Era como si nadie hubiera escuchado las promesas que yo había hecho

durante la campaña, o como si hubieran dado por supuesto que en realidad

no había querido decir lo que había dicho. La respuesta a mi discurso me

proporcionó un avance de lo que se convertiría en una crítica constante

durante mis primeros dos años en el cargo: que intentaba hacer demasiado,

que aspirar a algo más que un retorno al statu quo anterior a la crisis, tratar

el cambio como algo más que un eslogan, era, en el mejor de los casos,

ingenuo e irresponsable y, en el peor, una amenaza para Estados Unidos.
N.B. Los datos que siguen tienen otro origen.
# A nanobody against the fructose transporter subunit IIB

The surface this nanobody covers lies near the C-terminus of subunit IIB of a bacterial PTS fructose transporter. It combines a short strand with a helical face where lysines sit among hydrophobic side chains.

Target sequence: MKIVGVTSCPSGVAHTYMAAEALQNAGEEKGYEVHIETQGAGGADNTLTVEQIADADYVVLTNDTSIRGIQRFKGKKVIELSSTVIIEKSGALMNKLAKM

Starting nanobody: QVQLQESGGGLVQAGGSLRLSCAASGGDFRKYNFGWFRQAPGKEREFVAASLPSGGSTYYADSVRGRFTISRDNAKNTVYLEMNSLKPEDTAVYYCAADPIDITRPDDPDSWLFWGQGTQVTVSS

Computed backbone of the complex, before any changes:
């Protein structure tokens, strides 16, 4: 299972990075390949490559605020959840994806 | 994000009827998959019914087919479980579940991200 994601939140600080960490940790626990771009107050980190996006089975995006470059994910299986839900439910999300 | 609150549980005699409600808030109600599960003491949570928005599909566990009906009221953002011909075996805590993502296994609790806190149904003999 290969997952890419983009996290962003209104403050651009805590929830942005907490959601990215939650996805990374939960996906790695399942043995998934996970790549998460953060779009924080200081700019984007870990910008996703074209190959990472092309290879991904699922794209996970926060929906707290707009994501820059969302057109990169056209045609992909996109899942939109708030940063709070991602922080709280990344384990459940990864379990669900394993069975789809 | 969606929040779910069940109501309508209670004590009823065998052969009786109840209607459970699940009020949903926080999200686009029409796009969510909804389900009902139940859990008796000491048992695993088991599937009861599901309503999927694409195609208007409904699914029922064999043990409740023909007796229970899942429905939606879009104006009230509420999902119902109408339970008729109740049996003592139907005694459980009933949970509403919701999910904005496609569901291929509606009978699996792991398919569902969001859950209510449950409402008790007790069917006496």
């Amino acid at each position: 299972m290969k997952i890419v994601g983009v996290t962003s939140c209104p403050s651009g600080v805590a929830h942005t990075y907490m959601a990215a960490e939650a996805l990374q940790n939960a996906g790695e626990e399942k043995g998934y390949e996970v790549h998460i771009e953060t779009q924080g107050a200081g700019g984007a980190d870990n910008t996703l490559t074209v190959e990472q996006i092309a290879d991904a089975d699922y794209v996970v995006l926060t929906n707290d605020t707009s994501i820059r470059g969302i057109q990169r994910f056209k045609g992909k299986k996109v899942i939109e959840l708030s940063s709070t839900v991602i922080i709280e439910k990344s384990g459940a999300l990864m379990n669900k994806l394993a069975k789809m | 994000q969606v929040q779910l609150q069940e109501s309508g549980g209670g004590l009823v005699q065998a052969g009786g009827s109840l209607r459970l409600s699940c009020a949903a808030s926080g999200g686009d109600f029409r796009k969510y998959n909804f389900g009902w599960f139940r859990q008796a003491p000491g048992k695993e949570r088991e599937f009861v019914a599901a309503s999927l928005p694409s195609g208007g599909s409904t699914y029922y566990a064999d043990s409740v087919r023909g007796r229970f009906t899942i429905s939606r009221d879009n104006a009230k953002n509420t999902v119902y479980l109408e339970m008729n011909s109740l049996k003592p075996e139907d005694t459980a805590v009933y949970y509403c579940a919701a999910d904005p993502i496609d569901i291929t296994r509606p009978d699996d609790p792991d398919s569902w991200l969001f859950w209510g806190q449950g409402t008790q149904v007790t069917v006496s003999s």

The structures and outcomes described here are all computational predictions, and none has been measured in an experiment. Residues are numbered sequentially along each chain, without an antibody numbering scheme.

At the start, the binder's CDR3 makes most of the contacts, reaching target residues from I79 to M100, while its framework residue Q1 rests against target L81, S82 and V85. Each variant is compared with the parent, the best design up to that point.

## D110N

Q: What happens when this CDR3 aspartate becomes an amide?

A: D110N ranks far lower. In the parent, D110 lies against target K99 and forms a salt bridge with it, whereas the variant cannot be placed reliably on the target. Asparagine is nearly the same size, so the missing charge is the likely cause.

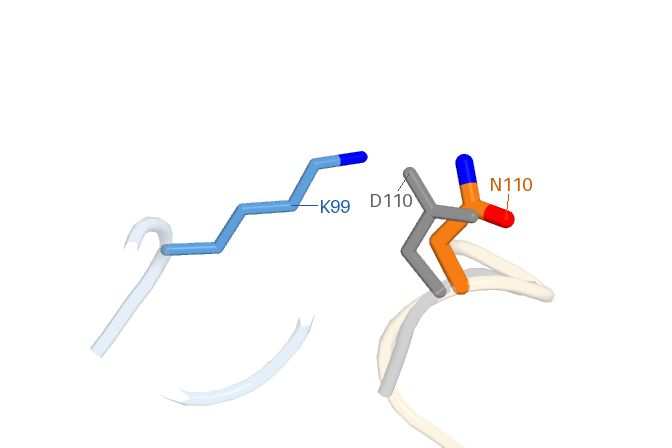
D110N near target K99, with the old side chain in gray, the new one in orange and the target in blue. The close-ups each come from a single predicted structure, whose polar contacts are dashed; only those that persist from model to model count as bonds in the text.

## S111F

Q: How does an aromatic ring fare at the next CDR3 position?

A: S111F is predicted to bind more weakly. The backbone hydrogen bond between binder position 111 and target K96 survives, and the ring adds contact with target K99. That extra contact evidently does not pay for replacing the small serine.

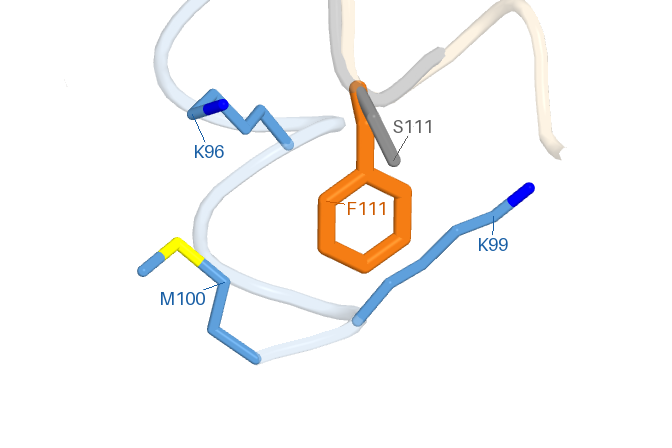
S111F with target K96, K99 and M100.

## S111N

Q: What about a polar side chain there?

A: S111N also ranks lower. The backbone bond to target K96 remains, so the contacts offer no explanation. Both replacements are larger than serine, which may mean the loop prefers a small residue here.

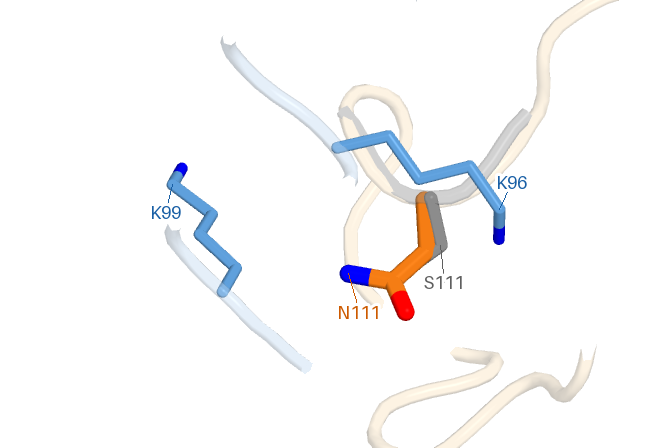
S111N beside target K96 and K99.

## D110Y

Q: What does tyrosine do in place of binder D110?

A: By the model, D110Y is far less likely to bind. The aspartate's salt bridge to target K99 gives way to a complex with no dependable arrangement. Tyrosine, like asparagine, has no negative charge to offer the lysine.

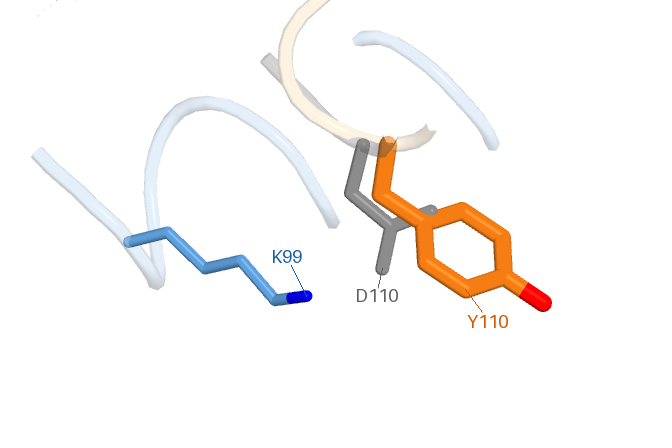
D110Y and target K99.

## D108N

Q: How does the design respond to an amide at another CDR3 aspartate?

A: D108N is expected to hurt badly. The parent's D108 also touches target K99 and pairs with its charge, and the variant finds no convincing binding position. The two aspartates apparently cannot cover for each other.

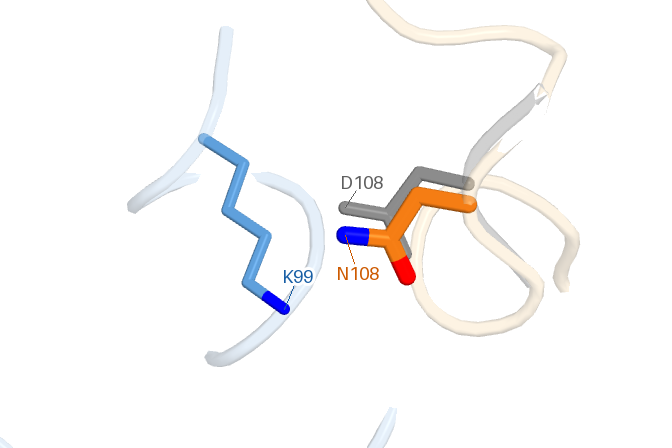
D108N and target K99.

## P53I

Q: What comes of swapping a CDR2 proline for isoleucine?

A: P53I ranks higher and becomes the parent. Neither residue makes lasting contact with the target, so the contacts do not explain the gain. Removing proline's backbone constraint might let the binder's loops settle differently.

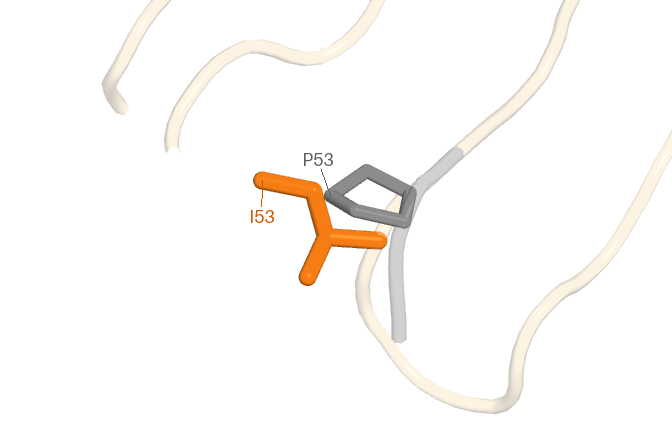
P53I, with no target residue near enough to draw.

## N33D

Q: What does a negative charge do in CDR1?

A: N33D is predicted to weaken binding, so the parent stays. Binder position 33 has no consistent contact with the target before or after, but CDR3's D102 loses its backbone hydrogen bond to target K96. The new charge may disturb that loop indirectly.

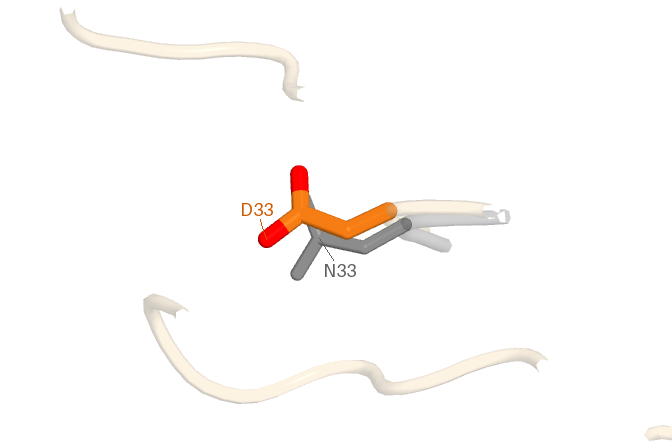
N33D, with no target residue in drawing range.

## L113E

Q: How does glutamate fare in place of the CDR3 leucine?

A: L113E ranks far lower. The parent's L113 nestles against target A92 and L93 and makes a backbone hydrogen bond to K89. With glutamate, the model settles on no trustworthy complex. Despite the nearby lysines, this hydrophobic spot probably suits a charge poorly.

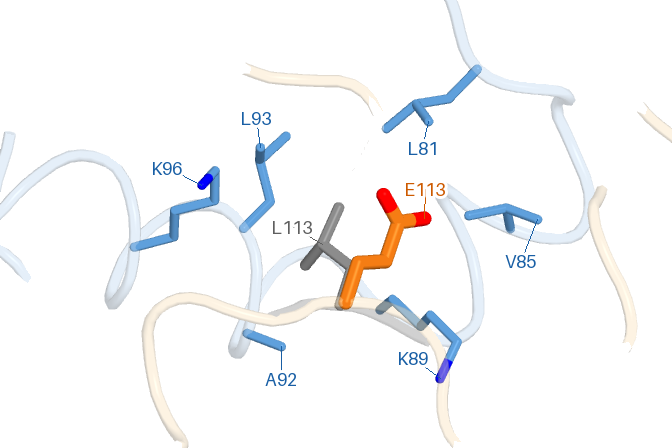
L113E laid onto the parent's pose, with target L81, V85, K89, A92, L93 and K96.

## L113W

Por muy absorbente que fuera la crisis económica, mi incipiente

Administración no podía permitirse el lujo de aparcar todo lo demás, puesto

que la maquinaria del Gobierno federal se extendía por todo el globo,

girando sin parar cada minuto de cada día indiferente a las bandejas de

entrada abarrotadas y los ciclos de sueño humano. Muchas de sus funciones

(generar cheques de la Seguridad Social, mantener en órbita satélites

meteorológicos, procesar préstamos agrícolas, emitir pasaportes...) no

requerían instrucciones específicas de la Casa Blanca, operando de manera

similar a un cuerpo humano que respira o suda al margen del control

consciente del cerebro. Pero eso todavía dejaba a un incontable número de

agencias y edificios llenos de personas que necesitaban nuestra atención

diaria: por ejemplo, requerían orientación sobre sus políticas o ayuda con la

dotación de personal, o buscaban asesoramiento porque algún fallo interno

o acontecimiento externo había alterado el sistema. Después de nuestra

primera reunión semanal en el despacho Oval le pedí a Bob Gates, que ya

había trabajado con siete presidentes anteriores a mí, que me diera cualquier

consejo que se le ocurriera para la gestión del poder ejecutivo. Frunciendo

los labios, me obsequió con una de sus risitas irónicas.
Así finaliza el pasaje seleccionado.